> [EXERCISE DESCRIPTION]: Out of the listing below, copy every line that carries the string "activating".

> [DATA SHOWN]:
Start of Block

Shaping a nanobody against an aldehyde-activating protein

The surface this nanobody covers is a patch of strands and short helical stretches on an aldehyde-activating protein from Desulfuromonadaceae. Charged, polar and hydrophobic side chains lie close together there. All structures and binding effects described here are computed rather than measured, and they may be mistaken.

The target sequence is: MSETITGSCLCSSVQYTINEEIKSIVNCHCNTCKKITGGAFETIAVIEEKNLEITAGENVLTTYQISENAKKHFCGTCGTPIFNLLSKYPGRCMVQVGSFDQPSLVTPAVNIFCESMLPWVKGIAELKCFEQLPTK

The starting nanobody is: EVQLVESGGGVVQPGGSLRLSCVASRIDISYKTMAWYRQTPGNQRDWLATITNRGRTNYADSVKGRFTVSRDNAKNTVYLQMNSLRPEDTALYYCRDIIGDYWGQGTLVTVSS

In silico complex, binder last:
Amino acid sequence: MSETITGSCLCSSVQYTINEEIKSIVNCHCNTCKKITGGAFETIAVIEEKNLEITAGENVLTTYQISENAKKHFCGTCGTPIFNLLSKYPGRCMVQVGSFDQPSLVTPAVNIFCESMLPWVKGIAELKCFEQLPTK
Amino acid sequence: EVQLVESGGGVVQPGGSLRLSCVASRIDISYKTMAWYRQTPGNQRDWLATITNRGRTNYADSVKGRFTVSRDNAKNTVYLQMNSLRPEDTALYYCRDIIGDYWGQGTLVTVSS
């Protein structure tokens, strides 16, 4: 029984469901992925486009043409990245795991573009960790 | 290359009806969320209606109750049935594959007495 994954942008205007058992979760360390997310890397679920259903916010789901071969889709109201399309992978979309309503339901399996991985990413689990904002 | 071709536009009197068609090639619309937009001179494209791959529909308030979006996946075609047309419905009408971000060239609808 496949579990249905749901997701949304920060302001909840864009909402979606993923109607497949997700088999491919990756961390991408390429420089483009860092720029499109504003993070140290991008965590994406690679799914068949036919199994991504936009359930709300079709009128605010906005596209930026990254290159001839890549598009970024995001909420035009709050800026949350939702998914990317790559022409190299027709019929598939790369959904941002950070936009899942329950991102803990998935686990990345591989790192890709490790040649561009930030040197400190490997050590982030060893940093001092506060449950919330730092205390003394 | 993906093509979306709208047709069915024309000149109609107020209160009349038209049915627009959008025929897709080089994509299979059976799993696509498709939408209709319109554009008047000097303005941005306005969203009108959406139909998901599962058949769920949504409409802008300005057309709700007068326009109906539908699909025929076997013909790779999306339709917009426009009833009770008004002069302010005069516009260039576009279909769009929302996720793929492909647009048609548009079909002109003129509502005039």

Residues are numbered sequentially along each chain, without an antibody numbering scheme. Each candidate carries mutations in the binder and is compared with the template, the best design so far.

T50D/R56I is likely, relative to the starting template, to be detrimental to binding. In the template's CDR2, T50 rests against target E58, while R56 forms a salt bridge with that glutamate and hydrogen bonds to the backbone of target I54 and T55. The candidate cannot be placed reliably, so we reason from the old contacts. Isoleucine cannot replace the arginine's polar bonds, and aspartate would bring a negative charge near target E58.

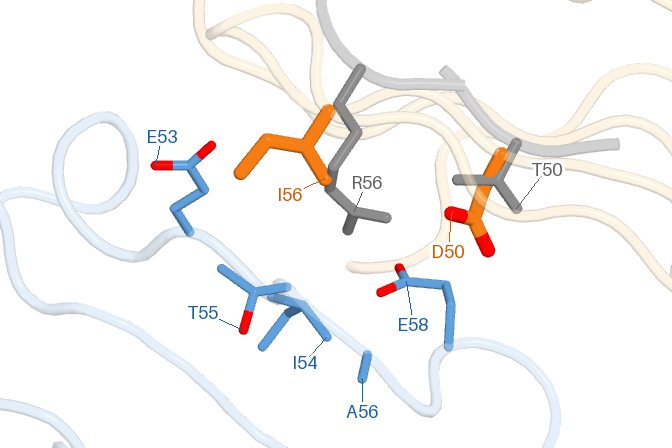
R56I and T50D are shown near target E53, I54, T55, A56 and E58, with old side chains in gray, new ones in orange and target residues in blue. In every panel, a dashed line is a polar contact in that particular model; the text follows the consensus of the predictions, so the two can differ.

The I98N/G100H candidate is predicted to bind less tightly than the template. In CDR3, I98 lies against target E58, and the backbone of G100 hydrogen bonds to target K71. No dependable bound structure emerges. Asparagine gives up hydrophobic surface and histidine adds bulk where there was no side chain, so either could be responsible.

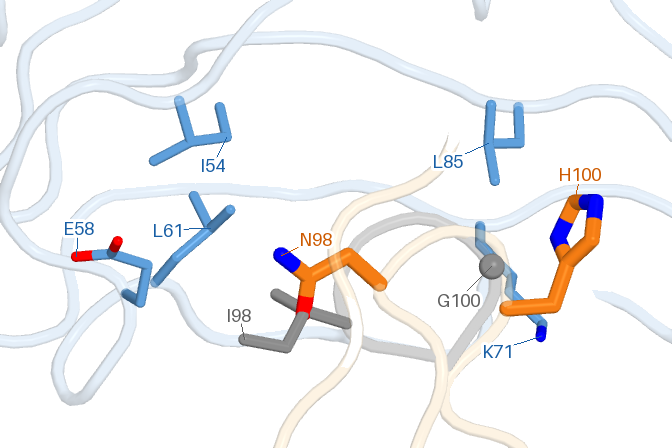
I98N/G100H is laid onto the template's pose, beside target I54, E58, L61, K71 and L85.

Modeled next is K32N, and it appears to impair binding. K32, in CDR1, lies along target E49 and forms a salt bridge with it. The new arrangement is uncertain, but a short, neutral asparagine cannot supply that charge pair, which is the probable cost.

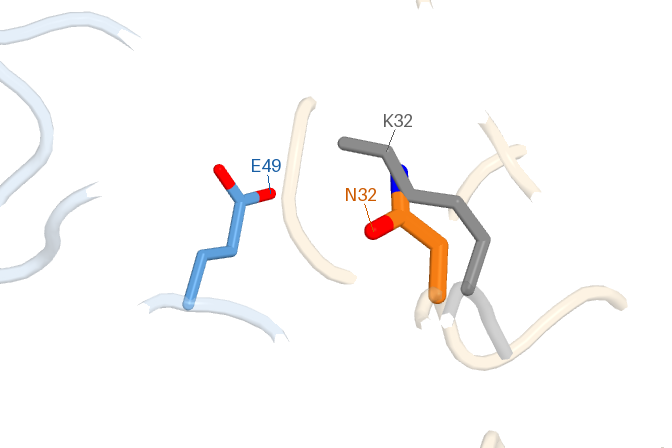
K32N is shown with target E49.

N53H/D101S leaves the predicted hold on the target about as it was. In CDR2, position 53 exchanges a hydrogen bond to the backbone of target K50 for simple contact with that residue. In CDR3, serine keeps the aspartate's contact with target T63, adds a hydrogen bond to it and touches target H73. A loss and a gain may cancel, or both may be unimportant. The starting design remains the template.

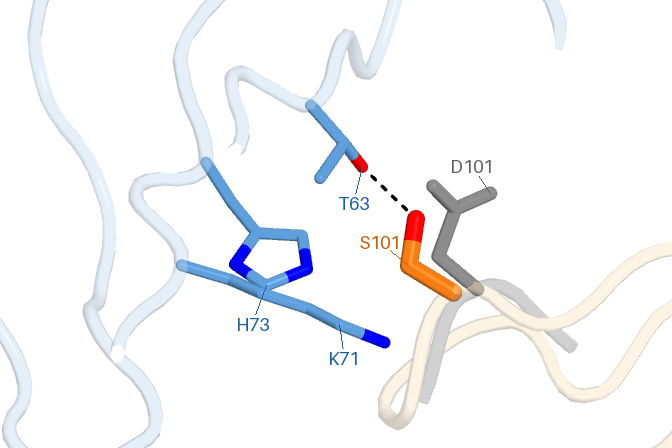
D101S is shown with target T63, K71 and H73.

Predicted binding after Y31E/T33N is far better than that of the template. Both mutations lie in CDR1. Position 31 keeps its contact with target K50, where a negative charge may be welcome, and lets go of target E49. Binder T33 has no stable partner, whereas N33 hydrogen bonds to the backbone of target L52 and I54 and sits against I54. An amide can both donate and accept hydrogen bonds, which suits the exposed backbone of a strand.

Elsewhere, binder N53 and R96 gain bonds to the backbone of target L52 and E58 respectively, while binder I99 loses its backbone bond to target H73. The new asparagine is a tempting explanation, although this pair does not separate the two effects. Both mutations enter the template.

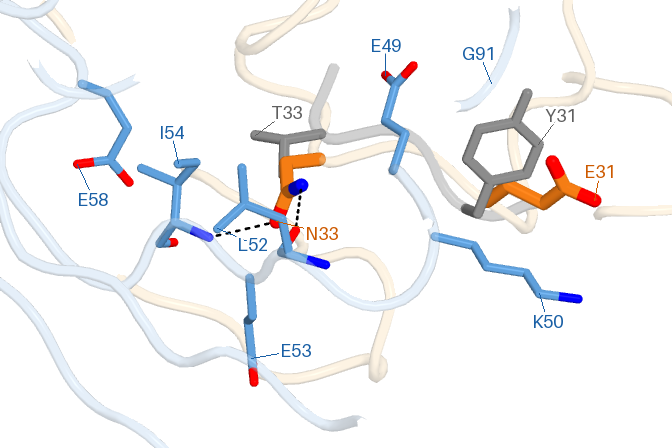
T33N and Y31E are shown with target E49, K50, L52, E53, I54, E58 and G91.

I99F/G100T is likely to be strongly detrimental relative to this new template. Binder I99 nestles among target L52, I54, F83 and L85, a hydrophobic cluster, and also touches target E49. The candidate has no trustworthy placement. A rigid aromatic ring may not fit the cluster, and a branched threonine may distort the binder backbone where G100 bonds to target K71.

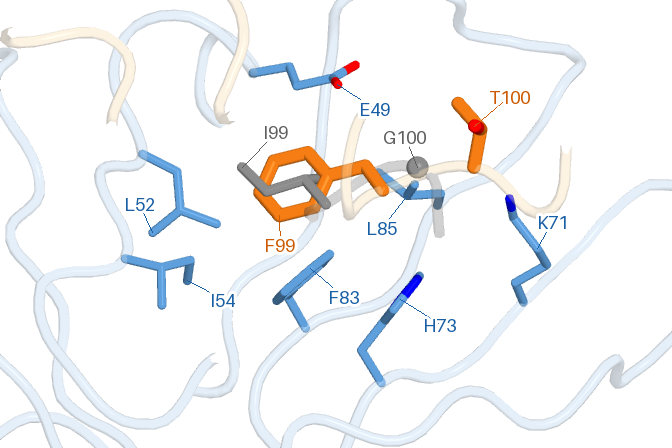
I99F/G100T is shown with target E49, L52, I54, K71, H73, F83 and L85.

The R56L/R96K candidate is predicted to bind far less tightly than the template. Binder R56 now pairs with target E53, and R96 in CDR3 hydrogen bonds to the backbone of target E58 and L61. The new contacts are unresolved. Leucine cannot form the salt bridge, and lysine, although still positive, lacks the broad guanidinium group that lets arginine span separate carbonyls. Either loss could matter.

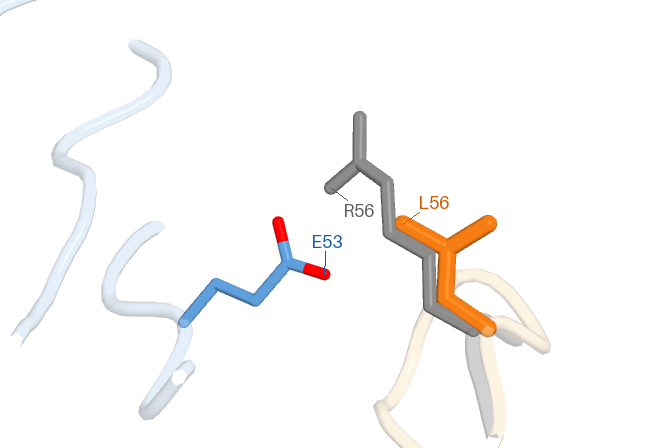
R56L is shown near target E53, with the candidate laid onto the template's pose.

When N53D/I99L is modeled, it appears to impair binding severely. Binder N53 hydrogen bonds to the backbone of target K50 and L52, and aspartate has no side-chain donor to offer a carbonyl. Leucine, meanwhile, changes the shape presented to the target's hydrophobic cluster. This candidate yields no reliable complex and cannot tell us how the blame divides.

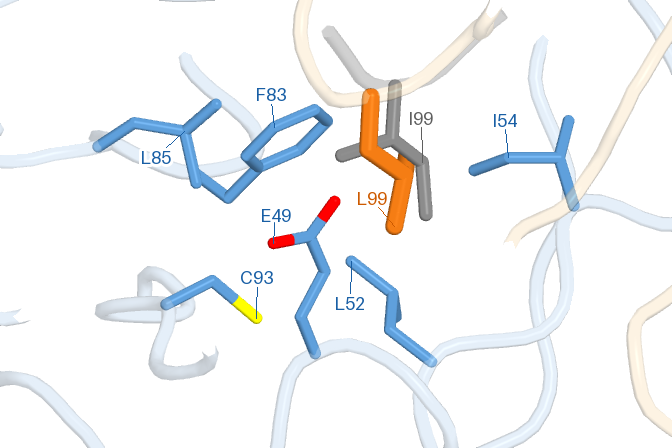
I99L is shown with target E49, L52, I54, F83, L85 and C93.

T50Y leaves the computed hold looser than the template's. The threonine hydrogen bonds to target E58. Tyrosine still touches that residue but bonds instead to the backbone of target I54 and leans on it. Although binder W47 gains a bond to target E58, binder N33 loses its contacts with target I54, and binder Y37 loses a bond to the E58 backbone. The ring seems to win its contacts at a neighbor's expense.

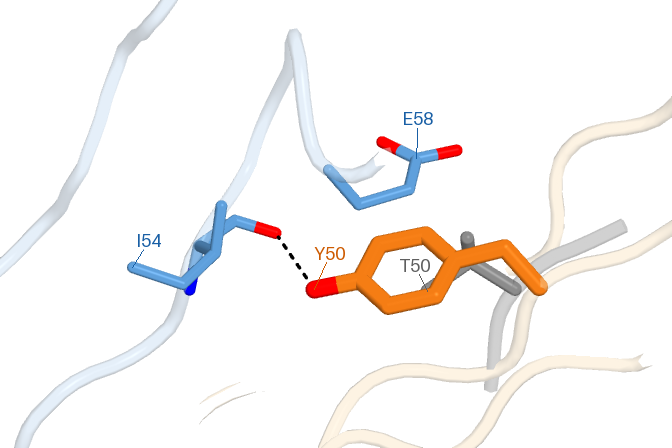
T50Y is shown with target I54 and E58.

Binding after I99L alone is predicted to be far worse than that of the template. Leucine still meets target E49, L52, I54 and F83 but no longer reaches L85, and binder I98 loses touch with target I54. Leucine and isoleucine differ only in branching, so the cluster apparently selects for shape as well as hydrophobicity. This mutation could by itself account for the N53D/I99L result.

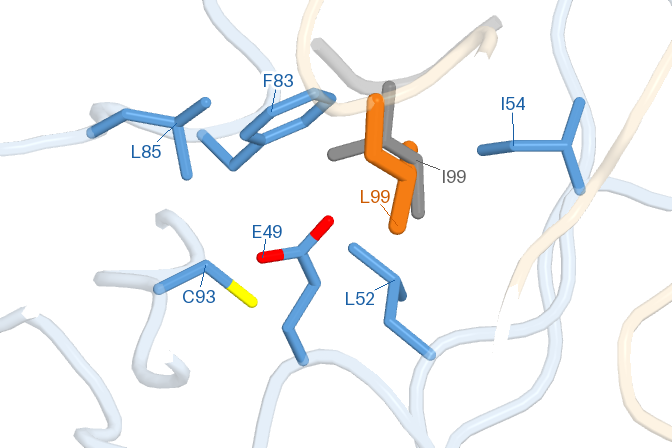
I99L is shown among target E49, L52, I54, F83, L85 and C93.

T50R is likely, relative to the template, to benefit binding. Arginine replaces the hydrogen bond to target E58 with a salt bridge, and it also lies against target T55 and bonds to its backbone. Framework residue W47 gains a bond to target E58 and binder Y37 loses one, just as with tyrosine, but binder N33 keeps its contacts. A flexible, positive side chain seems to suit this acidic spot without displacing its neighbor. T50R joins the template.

End of Block

> [ANSWER FOR THE TASK]:
Shaping a nanobody against an aldehyde-activating protein
The surface this nanobody covers is a patch of strands and short helical stretches on an aldehyde-activating protein from Desulfuromonadaceae. Charged, polar and hydrophobic side chains lie close together there. All structures and binding effects described here are computed rather than measured, and they may be mistaken.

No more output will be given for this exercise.